C’est un super résultat par rapport au ranking duquel je suis parti. Quand tu es à la quinzième place mondiale, c’est hyper dur de venir accrocher les places de 8, 9, 10 ou 11 car tu ne te prends que des tableaux de ouf ! 
Quand je regarde ce que j’ai réalisé cette saison, mon sentiment est que je n’ai pas vraiment fait d’erreurs.
Lors de chaque heat, j’ai réussi à être entre quasiment 90 et 100% de ce que je voulais produire, par rapport aux conditions, à mon niveau etc. 

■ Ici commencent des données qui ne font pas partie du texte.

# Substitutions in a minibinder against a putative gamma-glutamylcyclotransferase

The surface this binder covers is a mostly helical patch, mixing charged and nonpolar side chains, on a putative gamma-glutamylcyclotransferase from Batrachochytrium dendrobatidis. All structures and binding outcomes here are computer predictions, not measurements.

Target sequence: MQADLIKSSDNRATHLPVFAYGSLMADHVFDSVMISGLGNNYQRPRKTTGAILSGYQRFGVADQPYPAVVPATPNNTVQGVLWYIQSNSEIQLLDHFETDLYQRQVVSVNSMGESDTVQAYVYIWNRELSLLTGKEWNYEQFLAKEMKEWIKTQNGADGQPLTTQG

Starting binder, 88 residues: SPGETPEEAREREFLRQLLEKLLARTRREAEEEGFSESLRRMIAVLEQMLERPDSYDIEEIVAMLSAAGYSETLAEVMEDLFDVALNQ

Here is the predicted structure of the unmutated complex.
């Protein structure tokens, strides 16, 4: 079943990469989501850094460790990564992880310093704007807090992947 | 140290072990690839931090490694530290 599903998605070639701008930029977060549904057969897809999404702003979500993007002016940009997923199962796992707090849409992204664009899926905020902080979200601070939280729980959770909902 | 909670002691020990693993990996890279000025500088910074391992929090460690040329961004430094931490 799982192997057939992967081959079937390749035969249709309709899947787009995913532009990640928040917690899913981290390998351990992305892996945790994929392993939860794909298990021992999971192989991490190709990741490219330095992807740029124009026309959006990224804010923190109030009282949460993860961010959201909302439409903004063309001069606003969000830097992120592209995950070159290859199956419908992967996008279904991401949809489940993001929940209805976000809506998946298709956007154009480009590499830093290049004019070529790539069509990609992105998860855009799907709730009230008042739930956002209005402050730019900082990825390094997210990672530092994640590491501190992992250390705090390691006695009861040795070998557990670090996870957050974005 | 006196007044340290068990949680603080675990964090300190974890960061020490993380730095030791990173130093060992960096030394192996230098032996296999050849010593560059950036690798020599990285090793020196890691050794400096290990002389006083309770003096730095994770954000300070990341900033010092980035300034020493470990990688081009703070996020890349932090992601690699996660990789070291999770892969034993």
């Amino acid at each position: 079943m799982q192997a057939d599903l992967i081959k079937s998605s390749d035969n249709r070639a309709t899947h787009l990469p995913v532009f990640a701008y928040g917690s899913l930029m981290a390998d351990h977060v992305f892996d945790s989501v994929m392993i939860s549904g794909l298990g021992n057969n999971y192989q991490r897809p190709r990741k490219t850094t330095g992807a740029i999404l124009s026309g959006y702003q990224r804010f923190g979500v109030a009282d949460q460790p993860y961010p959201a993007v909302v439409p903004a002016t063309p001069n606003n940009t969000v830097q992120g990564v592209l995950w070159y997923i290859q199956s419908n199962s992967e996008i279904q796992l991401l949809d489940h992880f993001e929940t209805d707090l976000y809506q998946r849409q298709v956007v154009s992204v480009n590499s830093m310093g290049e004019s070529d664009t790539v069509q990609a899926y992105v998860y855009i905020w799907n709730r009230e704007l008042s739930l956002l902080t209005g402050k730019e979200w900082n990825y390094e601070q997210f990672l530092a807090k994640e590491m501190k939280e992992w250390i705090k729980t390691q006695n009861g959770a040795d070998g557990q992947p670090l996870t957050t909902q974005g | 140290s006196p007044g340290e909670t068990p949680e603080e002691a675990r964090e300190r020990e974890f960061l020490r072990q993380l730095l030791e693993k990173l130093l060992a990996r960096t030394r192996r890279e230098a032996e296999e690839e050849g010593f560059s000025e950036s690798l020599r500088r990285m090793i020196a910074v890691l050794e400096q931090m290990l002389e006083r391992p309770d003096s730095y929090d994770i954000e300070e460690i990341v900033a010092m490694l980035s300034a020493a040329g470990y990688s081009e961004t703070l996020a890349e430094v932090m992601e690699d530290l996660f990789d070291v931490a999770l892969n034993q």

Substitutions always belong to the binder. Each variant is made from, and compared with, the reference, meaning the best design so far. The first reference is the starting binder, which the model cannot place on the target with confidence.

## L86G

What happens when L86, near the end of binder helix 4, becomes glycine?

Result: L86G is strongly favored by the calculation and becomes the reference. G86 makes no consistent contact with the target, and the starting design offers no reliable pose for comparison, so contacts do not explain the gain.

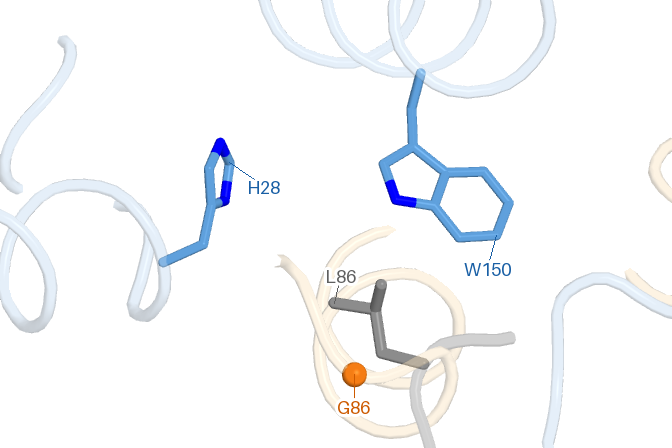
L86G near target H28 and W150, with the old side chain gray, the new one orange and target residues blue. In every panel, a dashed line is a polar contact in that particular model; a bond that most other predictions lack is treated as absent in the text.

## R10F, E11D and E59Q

C’est vrai que soit je gagnais mes heats assez confortablement, ou alors je perdais vraiment de très très peu contre mes adversaires. Disons que je n’ai pas pris de grosses « branlées » et je ne suis pas passé à côté de mes heats… à part lorsque j’étais contre des Ricardo (Campello) à Pozo ou à Sylt, où là je me suis fait éclater mais il a fait un heat de dingo ! 
 
Le sentiment que j’ai, c’est que j’ai mis de l’intensité dans tous mes heats, il fallait vraiment que les mecs fassent de superbes performances pour me sortir. C’est ma fierté cette saison !
Je n’ai pas eu des tableaux faciles, je suis content d’avoir réussi à finir à cette 11e place au général, en étant constant tout au long de la saison.
Nous avons eus trois épreuves complètes, avec du bâbord, du tribord, des conditions side on, side off… On a fait des doubles éliminations quasiment partout sauf à Sylt où l’on n’a pas pu la terminer.
Ce tour PWA 2022 manquait encore d’évènements, mais nous avons pu disputer trois events bien différents.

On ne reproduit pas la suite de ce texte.